State the count of lines below featuring the word "design", and write nothing further.

** DATA IN THIS EXERCISE **
---------------
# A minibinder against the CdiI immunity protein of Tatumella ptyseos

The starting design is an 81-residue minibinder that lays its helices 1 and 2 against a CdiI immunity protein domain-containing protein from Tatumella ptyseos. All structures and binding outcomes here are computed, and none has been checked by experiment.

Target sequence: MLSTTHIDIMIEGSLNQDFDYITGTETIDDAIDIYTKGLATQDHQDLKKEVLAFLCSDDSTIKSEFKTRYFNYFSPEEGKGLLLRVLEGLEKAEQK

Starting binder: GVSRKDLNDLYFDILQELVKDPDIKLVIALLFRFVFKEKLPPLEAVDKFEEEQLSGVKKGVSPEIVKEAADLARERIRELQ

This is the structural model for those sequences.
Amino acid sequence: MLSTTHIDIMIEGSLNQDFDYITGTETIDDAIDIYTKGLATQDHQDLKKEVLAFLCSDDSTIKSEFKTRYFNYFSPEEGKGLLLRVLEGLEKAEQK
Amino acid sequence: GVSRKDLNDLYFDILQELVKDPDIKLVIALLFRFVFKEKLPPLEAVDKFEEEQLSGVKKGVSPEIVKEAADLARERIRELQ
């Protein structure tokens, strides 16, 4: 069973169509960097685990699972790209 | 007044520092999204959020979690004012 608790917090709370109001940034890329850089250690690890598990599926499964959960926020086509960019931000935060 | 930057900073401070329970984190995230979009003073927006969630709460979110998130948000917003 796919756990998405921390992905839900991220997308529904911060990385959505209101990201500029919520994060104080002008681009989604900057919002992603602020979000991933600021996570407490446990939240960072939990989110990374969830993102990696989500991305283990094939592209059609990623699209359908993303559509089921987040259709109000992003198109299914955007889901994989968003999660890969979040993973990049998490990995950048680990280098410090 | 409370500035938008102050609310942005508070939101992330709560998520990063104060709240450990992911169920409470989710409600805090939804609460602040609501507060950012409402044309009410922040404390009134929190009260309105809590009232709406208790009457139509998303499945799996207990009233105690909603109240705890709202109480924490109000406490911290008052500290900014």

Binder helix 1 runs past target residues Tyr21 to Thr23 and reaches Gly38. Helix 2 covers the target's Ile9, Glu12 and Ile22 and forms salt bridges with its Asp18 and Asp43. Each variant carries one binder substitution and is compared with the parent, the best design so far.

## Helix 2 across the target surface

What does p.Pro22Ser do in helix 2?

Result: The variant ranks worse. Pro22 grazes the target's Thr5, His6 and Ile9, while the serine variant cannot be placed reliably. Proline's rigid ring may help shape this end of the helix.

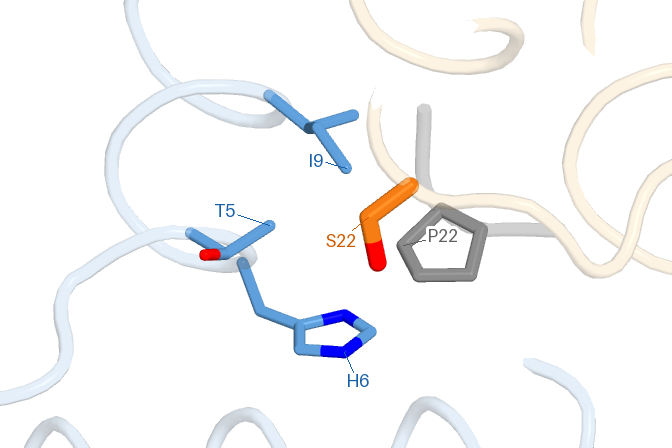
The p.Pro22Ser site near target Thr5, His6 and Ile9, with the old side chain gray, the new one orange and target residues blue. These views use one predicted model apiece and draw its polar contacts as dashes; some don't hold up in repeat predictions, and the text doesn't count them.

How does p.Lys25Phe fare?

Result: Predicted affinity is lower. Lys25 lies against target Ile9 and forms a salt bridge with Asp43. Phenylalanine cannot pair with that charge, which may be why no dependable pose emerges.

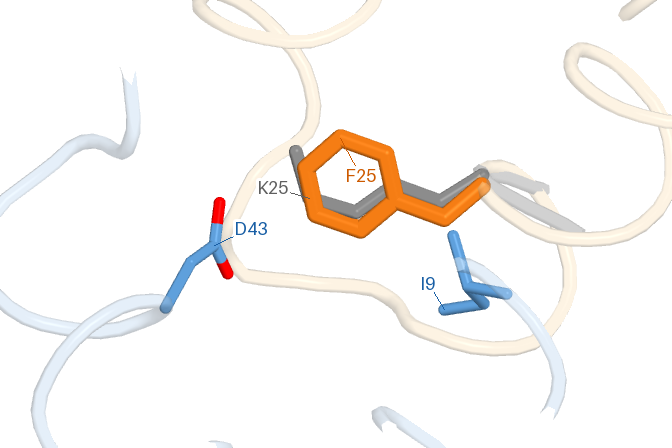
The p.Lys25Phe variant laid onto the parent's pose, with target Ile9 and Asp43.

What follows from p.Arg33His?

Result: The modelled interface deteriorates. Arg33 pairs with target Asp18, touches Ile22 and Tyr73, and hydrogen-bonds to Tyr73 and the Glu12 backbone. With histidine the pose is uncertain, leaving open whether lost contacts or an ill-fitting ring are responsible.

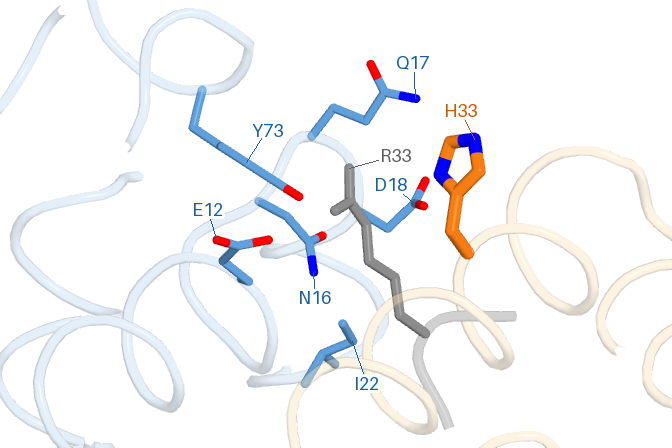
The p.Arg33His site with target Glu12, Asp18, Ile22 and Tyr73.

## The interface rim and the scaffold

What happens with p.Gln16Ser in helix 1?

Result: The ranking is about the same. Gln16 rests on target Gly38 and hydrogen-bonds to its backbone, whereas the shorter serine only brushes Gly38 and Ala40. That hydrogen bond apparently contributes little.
---------------
** WRITTEN SOLUTION **
2